Throughout University I supported myself by working part time in a call centre. This was fine because I thought in a couple of years, I’ll graduate, become a rich and famous Actress making piles of dough.
That’s not really what happened. I graduated and at the same time overtime at the call centre was paid at double time. The lure of earning dem dolla dolla bills y’all was so strong that after a year I realised I’d done absolutely nothing in trying to make myself an actress and slowly destroyed my soul by working in a dead end job in the process.
Someone joked that the call centre I worked in was a “degree dumping ground” I looked around and it was true. So many people solely concerned with paying bills but absolutely miserable and having the potential to do so much more.
Now this blog isn’t about the current economic climate, unemployment and the lack of graduate jobs but it is about taking a look at your own situation and taking stock. You only have one life, do you want to be miserable stuck in that call centre, bar, pawn shop, cinema?
Up until August if someone asked me what I’d take a deep breath and attempt to say confidently, “I’m an Actre…” before bottling out and saying, “I work in a call centre *sadface*” I also started to dread my weekends working there. When it came to Thursday and I was already having that nasty feeling in my stomach that Saturday was coming soon I knew I had to do something about it.
I handed in my notice on a whim one morning with only my TIE job and occasional promotions work to support me.
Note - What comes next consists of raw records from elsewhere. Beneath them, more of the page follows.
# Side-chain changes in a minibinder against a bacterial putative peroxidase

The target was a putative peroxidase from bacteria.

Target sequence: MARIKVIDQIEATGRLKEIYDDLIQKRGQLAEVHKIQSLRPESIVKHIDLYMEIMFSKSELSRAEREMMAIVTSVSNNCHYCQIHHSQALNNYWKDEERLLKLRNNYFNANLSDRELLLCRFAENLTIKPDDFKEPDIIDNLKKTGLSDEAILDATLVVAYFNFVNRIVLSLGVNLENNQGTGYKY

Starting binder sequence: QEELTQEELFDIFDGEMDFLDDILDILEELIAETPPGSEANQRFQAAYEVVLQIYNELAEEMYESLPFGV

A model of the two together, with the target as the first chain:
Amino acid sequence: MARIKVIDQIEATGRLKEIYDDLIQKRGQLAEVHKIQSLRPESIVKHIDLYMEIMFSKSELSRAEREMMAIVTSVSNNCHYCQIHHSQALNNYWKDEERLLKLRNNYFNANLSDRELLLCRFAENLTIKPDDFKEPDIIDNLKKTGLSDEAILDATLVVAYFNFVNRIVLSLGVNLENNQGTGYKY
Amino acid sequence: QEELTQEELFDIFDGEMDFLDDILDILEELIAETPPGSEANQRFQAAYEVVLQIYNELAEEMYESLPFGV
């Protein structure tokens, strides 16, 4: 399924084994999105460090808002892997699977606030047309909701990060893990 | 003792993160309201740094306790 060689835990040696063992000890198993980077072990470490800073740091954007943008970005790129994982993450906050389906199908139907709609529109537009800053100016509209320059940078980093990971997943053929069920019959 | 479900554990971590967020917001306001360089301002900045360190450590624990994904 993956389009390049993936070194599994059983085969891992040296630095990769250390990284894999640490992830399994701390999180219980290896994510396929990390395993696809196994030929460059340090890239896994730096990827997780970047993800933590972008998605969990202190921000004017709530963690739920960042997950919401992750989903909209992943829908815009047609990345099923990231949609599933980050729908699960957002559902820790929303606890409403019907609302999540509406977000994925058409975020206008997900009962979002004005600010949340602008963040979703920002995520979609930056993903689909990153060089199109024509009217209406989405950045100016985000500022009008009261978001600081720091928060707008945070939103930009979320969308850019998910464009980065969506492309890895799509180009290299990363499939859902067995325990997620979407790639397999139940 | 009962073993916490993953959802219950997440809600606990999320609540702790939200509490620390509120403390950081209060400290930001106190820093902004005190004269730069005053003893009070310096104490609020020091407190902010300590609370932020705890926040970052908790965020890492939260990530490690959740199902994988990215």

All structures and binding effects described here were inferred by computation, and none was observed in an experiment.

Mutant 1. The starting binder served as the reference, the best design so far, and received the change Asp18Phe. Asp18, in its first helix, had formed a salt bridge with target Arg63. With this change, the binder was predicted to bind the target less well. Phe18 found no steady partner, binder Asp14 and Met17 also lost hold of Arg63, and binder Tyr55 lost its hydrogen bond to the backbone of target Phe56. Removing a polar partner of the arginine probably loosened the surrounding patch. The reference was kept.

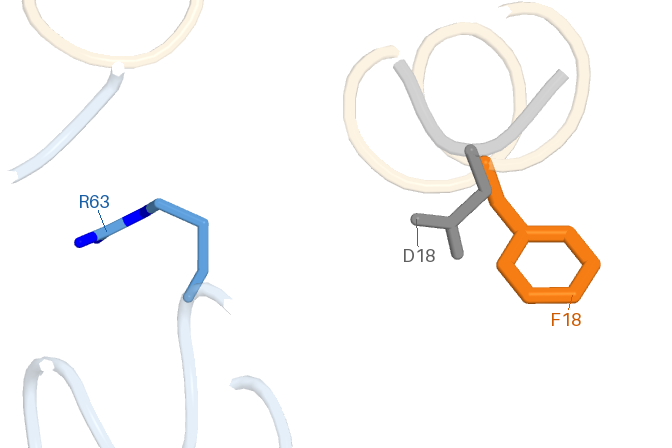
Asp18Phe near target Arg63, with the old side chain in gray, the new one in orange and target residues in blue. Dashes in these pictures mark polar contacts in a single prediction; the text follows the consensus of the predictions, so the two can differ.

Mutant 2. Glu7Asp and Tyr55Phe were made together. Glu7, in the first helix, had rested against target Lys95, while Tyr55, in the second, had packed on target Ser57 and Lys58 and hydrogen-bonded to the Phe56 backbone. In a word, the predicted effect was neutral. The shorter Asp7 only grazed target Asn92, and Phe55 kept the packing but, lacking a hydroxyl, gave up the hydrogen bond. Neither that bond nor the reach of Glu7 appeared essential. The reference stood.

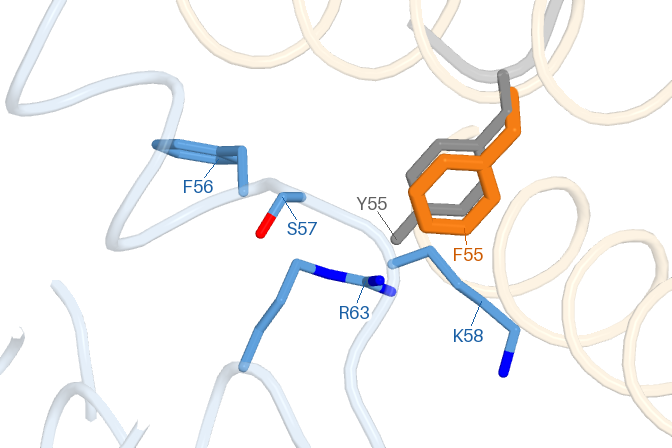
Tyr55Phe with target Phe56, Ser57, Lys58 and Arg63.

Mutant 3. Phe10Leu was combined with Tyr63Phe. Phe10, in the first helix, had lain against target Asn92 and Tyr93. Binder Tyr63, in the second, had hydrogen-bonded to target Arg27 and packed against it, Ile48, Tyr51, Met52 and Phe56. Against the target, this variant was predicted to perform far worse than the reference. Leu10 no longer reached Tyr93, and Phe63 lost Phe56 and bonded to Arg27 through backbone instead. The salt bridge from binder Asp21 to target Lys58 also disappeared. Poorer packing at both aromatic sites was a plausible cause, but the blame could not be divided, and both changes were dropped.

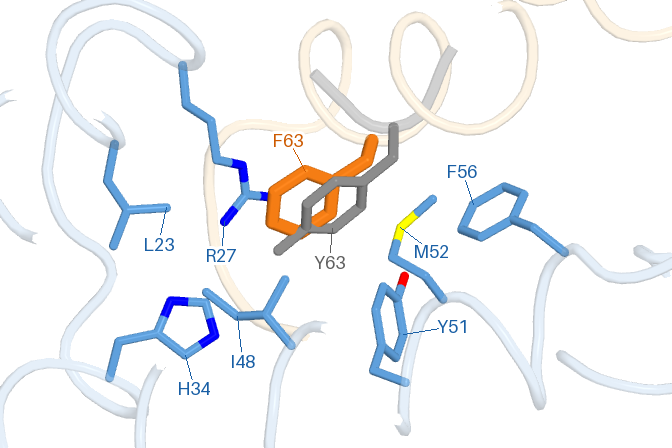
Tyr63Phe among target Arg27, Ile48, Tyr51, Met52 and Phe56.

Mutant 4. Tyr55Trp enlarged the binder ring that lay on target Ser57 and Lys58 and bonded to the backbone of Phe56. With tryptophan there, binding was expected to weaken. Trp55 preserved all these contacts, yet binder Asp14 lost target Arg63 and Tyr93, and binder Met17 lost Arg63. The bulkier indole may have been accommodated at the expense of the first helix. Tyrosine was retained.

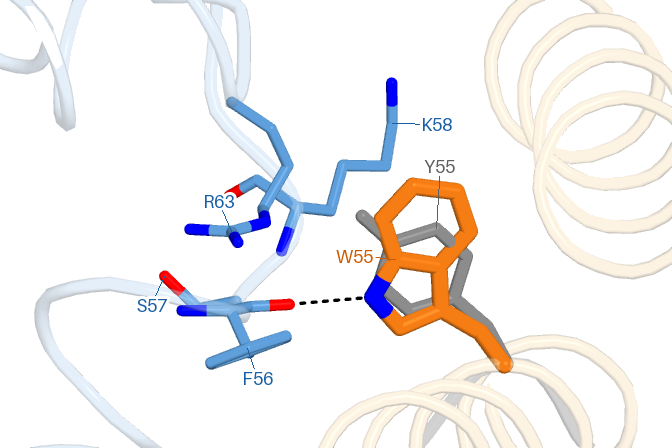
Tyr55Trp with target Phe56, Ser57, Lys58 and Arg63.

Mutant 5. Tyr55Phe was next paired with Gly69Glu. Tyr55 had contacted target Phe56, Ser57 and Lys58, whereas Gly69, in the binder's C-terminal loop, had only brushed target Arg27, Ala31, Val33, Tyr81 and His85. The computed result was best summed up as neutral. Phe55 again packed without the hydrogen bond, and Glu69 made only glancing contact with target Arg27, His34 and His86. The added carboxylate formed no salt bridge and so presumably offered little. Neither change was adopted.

It was a huge difference to my monthly incomings and completely terrifying knowing that I didn’t have that steady reliable wage there to pay the rent. I started to panic that I’d be completely destitute. It took a couple of days to realise that I could survive on the money I was getting from acting, it just meant I had to re-evaluate what I was spending my money on. Did I really need that Aldo bag? A night out for dinner and cocktails is lovely but not in any way necessary. I paid monthly for a Spotify and Love Film account, I went out for lunch and dinner at least once a week, I have an iPhone. None of these are essential spends.
I might not have all the new clothes and shoes and no longer be able to be out and about like Glasgow’s answer to Paris Hilton but I am so much happier than I was. Being under pressure to find work means that I am so much more focused on making my acting career happen.
I don’t want anyone to read this and do something crazy. I don’t want anyone homeless. I just think its easy to have that money comfort blanket.
Do something dangerous; give up the day job and chase the job you want.